Problem details: Print, word for word, only the lines from the one with "## Round 10: Position 33" down to the last line of the listing below; no pictures.

[[ Material to process, beginning ]]

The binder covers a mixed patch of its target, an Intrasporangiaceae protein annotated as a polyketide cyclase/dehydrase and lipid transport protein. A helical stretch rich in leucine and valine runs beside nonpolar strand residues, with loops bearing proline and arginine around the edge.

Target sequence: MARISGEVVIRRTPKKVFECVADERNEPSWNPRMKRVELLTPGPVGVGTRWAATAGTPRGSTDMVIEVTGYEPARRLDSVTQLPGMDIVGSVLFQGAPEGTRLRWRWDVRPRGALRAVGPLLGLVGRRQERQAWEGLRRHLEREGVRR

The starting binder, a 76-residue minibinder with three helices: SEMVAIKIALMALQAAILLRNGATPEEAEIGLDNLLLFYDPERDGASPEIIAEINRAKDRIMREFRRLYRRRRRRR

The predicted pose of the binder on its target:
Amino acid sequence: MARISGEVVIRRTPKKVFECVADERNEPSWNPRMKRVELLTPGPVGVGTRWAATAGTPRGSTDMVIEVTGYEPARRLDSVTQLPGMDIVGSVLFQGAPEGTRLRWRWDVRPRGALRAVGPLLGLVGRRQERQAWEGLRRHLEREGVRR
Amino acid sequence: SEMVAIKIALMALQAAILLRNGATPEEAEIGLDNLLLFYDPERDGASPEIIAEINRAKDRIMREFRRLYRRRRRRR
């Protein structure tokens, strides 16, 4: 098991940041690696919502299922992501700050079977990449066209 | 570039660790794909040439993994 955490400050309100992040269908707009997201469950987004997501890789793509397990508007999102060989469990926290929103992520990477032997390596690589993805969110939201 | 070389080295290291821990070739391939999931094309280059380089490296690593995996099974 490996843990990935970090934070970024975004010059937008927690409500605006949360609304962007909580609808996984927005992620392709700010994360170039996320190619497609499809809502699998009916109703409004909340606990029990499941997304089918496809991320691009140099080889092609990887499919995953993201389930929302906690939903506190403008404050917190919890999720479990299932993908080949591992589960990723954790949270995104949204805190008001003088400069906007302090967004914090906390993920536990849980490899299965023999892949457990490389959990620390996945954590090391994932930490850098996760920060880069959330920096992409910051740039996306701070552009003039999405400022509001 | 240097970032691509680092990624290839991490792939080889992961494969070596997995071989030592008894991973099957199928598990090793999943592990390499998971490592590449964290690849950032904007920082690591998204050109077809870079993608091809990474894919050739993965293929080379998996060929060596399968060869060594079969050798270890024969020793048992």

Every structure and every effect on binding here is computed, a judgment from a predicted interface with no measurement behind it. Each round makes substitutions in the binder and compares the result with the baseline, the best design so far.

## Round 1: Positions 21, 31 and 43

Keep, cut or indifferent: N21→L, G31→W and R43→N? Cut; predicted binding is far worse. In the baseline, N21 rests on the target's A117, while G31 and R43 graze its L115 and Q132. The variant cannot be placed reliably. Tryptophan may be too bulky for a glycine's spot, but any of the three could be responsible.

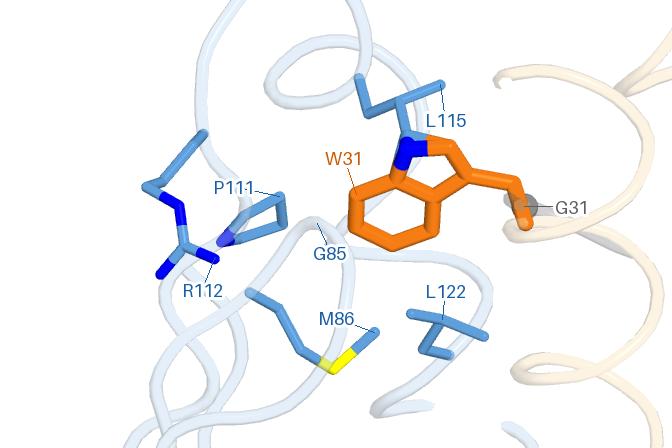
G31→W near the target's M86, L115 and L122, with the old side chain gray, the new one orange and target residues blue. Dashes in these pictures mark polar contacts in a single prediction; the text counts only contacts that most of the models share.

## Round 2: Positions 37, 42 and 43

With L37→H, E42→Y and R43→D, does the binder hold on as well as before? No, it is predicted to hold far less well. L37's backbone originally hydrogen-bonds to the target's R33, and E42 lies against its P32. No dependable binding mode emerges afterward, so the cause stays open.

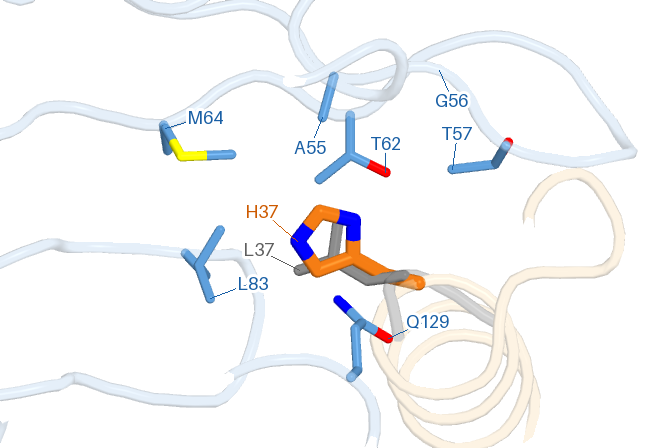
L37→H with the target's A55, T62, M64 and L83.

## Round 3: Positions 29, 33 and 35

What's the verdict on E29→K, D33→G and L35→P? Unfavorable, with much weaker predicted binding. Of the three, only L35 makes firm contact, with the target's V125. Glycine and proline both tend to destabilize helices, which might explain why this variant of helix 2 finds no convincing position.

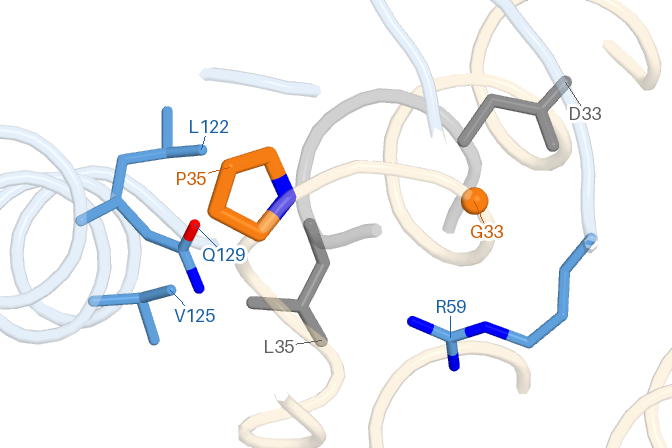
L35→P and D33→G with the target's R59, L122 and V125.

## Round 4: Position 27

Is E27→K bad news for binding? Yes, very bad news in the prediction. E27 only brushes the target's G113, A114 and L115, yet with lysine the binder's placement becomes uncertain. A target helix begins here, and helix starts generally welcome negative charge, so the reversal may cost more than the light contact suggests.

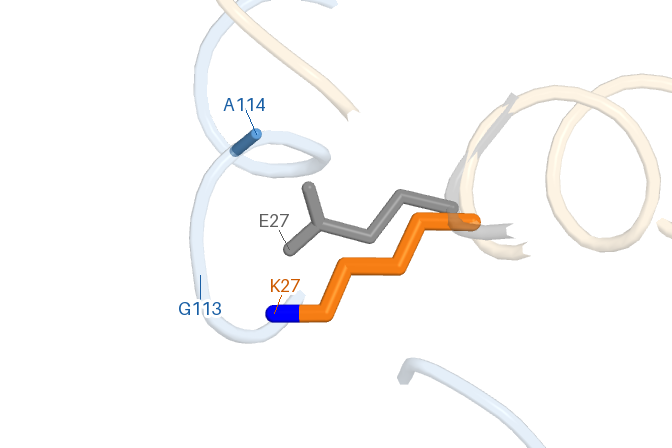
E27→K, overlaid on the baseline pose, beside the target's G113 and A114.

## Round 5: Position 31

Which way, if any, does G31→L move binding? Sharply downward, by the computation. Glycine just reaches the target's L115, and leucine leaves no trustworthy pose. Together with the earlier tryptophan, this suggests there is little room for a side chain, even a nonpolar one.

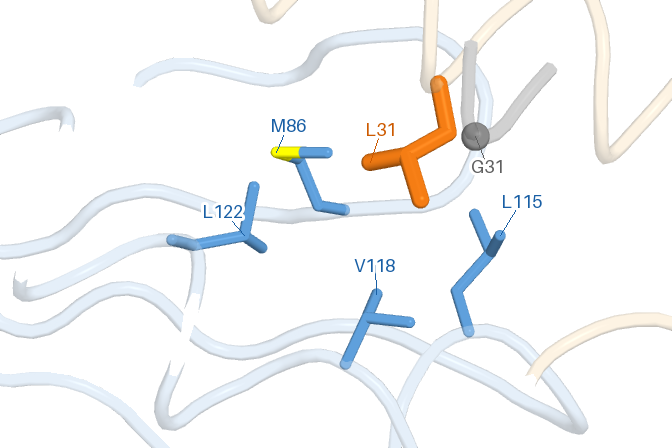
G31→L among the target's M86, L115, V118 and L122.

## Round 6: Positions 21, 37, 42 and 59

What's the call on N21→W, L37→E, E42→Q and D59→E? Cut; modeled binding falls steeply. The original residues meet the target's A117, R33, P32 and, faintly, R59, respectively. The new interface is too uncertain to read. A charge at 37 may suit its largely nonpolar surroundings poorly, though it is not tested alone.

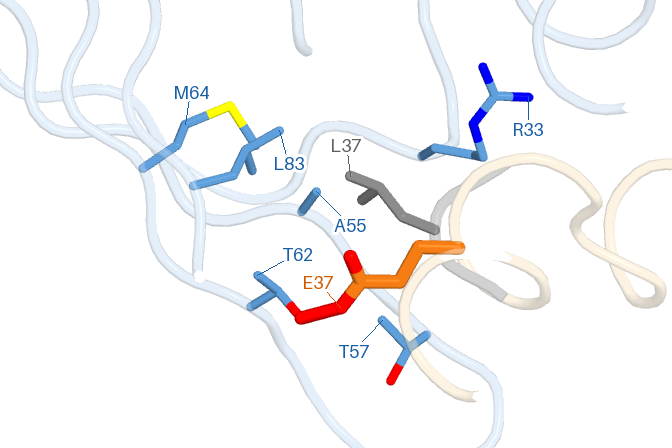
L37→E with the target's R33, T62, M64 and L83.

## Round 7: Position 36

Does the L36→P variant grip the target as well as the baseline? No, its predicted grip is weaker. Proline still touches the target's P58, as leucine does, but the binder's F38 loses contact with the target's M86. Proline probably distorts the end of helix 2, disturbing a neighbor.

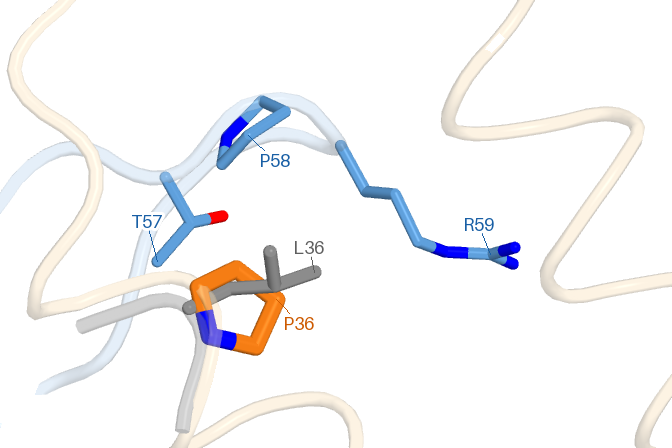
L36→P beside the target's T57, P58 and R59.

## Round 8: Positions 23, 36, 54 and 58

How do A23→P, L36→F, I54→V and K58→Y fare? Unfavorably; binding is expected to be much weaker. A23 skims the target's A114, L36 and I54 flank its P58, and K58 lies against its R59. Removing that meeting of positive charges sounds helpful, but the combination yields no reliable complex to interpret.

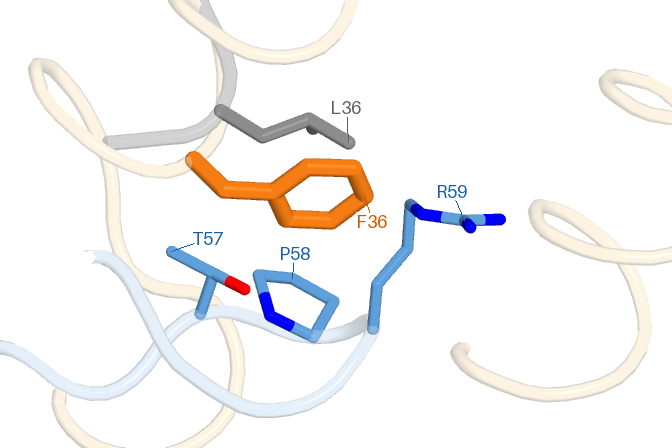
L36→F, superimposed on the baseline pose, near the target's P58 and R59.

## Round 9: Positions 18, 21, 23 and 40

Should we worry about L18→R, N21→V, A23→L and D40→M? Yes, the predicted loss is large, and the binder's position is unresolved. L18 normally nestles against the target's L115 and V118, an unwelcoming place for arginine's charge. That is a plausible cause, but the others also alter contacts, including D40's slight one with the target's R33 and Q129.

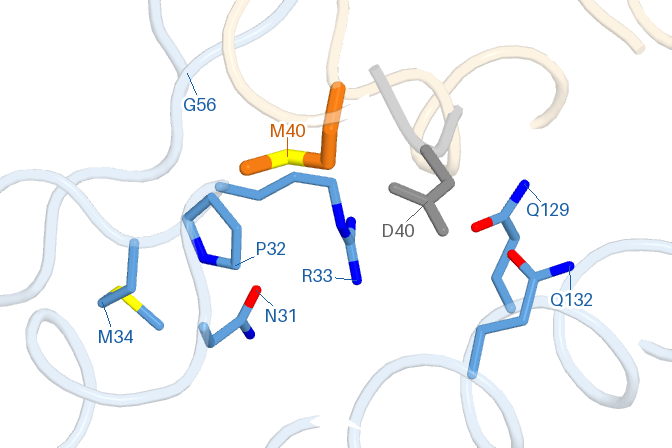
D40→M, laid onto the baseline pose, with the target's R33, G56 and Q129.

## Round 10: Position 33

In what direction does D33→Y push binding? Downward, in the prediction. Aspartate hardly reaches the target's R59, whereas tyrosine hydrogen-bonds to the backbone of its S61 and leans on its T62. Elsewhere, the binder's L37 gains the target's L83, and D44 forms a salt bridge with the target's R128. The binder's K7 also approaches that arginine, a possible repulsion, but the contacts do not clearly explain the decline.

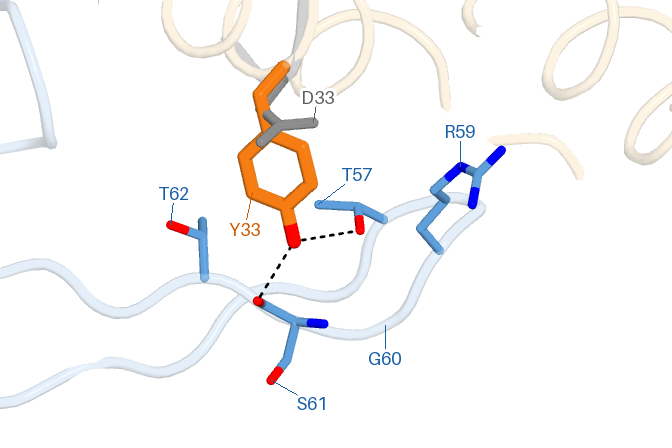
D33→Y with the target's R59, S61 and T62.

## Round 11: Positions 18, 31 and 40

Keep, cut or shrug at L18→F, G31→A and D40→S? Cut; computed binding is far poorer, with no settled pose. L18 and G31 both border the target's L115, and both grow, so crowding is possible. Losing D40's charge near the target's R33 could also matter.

[[ Material to process, end ]]

Output below:
## Round 10: Position 33

In what direction does D33→Y push binding? Downward, in the prediction. Aspartate hardly reaches the target's R59, whereas tyrosine hydrogen-bonds to the backbone of its S61 and leans on its T62. Elsewhere, the binder's L37 gains the target's L83, and D44 forms a salt bridge with the target's R128. The binder's K7 also approaches that arginine, a possible repulsion, but the contacts do not clearly explain the decline.

D33→Y with the target's R59, S61 and T62.

## Round 11: Positions 18, 31 and 40

Keep, cut or shrug at L18→F, G31→A and D40→S? Cut; computed binding is far poorer, with no settled pose. L18 and G31 both border the target's L115, and both grow, so crowding is possible. Losing D40's charge near the target's R33 could also matter.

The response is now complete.